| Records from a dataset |

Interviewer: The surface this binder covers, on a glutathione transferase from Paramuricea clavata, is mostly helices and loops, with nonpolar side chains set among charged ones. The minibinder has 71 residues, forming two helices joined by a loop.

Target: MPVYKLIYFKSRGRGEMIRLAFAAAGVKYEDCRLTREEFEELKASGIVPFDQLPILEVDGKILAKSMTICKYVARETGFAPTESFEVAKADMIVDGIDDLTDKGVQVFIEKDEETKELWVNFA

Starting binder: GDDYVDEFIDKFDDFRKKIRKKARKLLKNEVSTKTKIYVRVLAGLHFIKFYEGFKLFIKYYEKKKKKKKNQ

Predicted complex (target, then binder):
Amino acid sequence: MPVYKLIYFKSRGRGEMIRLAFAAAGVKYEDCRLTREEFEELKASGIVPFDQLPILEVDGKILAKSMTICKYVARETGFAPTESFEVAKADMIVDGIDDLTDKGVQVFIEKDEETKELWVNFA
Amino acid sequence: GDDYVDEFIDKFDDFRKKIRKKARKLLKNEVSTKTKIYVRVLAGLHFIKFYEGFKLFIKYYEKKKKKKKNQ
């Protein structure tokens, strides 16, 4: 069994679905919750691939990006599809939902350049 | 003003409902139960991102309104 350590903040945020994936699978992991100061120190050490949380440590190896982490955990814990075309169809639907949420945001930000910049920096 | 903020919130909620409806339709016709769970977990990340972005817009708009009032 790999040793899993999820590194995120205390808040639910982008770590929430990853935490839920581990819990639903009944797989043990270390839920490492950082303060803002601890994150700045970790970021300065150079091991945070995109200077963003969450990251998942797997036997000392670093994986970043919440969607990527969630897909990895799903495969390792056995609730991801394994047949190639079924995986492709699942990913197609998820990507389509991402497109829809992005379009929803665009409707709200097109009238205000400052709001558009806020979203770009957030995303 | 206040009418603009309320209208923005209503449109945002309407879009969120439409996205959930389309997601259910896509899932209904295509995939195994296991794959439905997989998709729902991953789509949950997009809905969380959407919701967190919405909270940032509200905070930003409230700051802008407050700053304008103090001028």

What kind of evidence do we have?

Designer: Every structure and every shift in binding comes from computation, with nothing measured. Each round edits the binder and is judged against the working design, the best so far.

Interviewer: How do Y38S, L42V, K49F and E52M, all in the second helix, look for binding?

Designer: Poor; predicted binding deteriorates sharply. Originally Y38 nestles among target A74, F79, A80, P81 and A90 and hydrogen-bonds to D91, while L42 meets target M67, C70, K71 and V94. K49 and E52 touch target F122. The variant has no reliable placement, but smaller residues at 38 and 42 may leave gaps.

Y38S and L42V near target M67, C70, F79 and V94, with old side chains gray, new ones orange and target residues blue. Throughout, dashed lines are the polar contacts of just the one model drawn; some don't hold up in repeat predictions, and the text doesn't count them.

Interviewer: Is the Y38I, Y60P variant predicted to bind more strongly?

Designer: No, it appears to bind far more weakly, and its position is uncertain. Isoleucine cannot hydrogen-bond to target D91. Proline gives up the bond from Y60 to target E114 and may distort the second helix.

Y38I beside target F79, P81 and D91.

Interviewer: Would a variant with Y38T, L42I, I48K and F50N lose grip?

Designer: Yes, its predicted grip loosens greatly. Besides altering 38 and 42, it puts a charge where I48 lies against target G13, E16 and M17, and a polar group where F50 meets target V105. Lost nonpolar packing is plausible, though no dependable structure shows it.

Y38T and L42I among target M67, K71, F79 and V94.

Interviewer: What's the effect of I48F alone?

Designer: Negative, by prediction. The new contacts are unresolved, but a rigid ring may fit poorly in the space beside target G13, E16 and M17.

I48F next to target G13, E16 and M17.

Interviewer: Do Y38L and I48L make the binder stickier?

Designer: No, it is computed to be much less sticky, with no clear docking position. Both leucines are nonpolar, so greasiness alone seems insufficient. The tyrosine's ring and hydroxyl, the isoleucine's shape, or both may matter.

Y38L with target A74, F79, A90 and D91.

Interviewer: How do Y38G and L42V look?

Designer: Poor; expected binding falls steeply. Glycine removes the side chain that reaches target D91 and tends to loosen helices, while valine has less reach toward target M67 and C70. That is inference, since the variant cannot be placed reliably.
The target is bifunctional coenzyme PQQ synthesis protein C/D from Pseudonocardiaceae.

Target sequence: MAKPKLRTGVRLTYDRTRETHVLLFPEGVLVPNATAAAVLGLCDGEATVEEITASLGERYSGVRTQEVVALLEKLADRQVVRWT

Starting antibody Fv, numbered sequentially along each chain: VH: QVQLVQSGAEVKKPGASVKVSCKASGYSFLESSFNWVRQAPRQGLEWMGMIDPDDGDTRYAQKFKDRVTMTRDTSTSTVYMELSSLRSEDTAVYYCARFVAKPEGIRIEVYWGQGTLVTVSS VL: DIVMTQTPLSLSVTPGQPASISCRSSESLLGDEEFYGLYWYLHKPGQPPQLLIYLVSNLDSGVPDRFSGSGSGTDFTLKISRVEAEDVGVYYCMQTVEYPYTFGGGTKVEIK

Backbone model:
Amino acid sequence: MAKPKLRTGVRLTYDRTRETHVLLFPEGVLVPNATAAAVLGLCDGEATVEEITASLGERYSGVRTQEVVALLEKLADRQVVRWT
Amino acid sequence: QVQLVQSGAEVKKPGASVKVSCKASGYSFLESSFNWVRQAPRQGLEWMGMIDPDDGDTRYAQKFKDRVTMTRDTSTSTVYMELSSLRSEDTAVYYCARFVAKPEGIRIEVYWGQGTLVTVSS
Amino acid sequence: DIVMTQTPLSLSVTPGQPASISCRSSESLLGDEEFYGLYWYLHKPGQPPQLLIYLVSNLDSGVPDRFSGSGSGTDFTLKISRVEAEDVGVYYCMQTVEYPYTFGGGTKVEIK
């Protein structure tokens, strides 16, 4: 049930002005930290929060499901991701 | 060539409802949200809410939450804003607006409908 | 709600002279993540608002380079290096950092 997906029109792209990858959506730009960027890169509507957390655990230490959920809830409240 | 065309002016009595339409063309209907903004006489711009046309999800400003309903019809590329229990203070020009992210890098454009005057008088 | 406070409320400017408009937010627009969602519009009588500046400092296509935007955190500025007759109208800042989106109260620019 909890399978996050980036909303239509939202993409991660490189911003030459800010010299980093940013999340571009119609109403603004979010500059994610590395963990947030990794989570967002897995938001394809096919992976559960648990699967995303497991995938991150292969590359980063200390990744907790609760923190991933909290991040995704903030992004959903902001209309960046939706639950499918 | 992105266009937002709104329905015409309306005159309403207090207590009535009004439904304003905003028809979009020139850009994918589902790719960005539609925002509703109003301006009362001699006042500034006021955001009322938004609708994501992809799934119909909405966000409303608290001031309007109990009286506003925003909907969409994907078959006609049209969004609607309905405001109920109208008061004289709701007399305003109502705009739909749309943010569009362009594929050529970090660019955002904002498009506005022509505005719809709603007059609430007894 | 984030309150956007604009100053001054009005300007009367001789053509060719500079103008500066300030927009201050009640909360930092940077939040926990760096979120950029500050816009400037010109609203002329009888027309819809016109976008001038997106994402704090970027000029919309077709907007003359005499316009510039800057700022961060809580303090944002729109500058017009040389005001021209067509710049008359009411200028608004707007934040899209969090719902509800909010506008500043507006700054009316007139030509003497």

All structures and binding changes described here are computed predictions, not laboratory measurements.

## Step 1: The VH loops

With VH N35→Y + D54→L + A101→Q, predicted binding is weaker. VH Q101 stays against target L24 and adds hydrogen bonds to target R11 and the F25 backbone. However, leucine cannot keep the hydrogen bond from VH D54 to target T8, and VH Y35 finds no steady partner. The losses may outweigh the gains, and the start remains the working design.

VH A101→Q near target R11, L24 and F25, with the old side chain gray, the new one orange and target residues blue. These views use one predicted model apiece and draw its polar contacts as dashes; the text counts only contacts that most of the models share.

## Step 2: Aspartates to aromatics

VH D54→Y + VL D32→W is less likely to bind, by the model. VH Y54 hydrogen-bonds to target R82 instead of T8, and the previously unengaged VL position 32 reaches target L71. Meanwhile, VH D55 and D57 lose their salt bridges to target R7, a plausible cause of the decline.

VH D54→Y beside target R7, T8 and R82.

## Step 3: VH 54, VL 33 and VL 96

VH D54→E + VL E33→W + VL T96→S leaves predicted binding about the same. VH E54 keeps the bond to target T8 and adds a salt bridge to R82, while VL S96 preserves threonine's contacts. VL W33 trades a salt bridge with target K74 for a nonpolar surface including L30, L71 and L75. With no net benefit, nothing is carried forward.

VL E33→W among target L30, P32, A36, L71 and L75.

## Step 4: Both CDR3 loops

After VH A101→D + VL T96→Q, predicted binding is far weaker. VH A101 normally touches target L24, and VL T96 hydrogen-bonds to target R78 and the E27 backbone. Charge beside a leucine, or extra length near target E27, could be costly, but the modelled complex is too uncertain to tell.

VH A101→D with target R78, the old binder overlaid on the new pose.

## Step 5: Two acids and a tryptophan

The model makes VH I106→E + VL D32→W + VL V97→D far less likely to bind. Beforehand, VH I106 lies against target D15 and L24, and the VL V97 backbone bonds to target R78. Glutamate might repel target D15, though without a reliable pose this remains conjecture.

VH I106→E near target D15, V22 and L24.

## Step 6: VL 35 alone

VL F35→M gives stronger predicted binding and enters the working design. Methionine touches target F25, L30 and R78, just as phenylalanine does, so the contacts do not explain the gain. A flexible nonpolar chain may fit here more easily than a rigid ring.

| Aim of the exercise |
In the entries above, the lines between the one holding "## Step 1: The VH loops" and the one holding "After VH A101→D", inclusive, are to be printed exactly as written, and those alone.

| Task response |
## Step 1: The VH loops

With VH N35→Y + D54→L + A101→Q, predicted binding is weaker. VH Q101 stays against target L24 and adds hydrogen bonds to target R11 and the F25 backbone. However, leucine cannot keep the hydrogen bond from VH D54 to target T8, and VH Y35 finds no steady partner. The losses may outweigh the gains, and the start remains the working design.

VH A101→Q near target R11, L24 and F25, with the old side chain gray, the new one orange and target residues blue. These views use one predicted model apiece and draw its polar contacts as dashes; the text counts only contacts that most of the models share.

## Step 2: Aspartates to aromatics

VH D54→Y + VL D32→W is less likely to bind, by the model. VH Y54 hydrogen-bonds to target R82 instead of T8, and the previously unengaged VL position 32 reaches target L71. Meanwhile, VH D55 and D57 lose their salt bridges to target R7, a plausible cause of the decline.

VH D54→Y beside target R7, T8 and R82.

## Step 3: VH 54, VL 33 and VL 96

VH D54→E + VL E33→W + VL T96→S leaves predicted binding about the same. VH E54 keeps the bond to target T8 and adds a salt bridge to R82, while VL S96 preserves threonine's contacts. VL W33 trades a salt bridge with target K74 for a nonpolar surface including L30, L71 and L75. With no net benefit, nothing is carried forward.

VL E33→W among target L30, P32, A36, L71 and L75.

## Step 4: Both CDR3 loops

After VH A101→D + VL T96→Q, predicted binding is far weaker. VH A101 normally touches target L24, and VL T96 hydrogen-bonds to target R78 and the E27 backbone. Charge beside a leucine, or extra length near target E27, could be costly, but the modelled complex is too uncertain to tell.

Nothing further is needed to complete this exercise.